The problem
Work out how many lines in the listing below carry the word "Chloroflexota". Give that number alone.
################
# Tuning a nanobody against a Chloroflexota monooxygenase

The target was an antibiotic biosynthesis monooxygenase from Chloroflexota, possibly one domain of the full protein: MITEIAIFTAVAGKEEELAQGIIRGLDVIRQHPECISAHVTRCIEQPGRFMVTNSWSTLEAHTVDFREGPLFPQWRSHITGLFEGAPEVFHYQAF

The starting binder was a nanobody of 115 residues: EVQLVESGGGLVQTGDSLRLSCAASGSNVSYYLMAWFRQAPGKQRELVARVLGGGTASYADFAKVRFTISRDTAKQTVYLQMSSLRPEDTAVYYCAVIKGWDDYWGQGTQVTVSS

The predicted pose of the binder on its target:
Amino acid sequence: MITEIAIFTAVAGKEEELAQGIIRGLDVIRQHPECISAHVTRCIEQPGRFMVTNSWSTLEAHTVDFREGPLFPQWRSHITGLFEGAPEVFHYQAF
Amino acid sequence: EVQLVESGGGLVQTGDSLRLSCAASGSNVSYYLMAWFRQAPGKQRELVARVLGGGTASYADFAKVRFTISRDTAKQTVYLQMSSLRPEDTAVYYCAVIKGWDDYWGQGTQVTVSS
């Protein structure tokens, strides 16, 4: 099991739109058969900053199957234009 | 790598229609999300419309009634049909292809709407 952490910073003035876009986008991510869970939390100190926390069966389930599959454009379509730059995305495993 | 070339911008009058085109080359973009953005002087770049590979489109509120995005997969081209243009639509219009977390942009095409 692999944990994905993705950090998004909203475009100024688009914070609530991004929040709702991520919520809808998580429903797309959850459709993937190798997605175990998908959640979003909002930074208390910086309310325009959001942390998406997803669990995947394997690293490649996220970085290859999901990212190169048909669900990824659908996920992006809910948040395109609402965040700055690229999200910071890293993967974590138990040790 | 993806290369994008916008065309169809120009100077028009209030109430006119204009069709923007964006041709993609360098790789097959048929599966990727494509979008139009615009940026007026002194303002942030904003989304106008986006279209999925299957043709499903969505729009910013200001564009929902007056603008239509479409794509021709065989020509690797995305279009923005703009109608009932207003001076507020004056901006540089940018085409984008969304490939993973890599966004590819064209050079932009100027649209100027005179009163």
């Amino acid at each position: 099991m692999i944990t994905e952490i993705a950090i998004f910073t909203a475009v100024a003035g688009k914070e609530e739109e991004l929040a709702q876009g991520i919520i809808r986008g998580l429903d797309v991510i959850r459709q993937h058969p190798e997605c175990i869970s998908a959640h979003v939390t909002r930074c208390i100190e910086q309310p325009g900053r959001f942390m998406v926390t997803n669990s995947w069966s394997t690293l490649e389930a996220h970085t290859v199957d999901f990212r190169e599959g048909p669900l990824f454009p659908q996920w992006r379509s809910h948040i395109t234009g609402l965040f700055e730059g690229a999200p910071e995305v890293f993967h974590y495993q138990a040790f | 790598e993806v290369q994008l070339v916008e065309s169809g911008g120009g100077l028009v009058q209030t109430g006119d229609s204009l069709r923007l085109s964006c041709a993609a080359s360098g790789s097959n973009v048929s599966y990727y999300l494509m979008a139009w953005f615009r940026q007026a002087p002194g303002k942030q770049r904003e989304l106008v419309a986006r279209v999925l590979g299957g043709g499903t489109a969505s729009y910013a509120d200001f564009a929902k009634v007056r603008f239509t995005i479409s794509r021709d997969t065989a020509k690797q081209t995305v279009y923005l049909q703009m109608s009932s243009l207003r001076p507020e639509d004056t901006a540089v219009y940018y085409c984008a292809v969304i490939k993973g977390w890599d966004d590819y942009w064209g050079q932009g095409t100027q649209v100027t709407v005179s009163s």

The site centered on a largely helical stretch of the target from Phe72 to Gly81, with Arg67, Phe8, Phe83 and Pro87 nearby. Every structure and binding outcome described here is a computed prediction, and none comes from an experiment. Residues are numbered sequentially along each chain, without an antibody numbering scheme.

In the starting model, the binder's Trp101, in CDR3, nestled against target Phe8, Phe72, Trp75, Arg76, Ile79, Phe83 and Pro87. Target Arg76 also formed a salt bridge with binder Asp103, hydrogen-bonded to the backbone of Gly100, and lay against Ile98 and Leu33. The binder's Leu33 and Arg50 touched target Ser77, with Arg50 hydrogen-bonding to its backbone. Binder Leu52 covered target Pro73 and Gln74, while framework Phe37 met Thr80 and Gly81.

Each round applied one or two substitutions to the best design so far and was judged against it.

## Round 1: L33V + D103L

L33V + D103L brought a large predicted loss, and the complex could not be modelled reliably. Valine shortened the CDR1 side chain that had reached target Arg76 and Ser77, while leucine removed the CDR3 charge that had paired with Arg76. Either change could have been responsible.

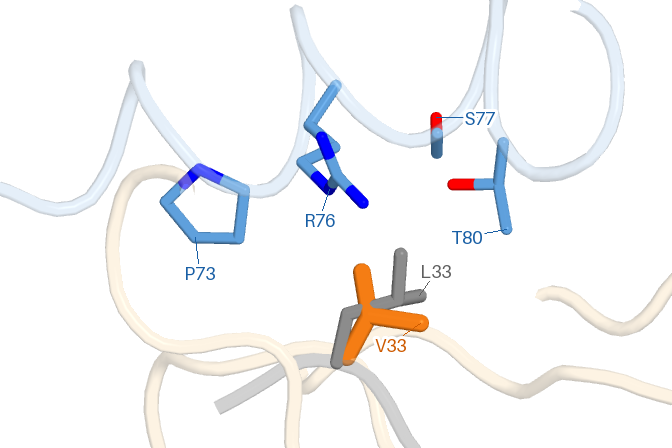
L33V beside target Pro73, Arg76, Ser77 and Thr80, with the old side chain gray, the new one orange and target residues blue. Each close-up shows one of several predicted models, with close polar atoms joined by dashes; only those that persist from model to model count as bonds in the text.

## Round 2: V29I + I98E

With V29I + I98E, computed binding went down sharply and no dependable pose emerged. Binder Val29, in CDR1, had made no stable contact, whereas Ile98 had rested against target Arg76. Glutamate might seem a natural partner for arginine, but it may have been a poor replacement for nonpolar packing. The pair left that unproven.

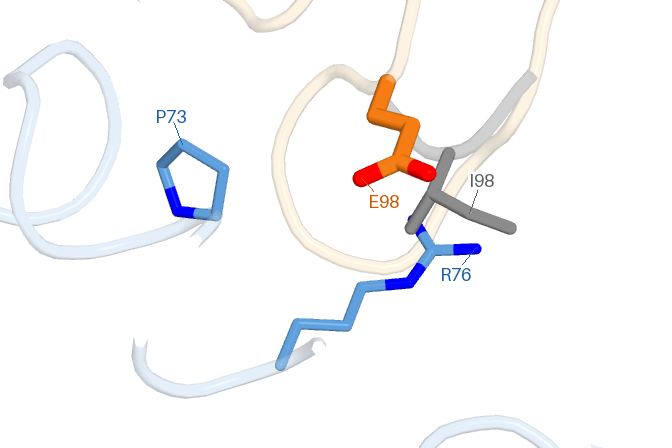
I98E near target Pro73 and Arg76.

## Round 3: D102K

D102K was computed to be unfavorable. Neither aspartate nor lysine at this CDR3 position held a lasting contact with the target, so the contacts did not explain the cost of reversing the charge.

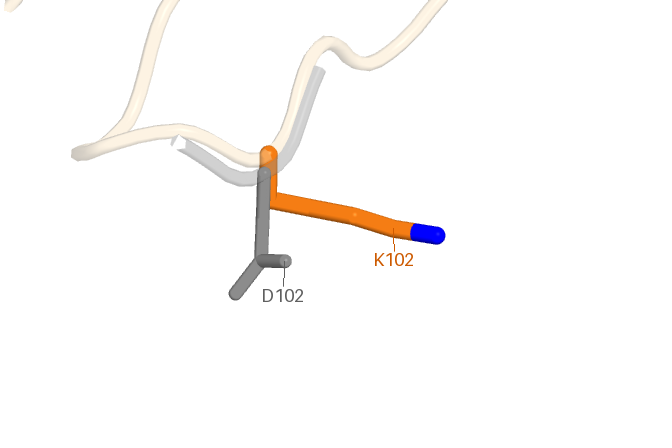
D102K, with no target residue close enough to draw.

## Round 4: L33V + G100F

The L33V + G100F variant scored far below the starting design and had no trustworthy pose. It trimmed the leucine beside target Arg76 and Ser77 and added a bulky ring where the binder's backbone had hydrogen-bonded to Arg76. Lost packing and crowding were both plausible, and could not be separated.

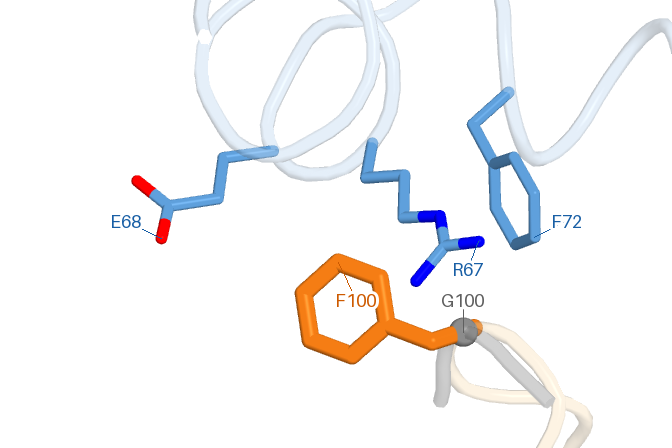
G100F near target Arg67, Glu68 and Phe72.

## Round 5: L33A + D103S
################
Finished task
2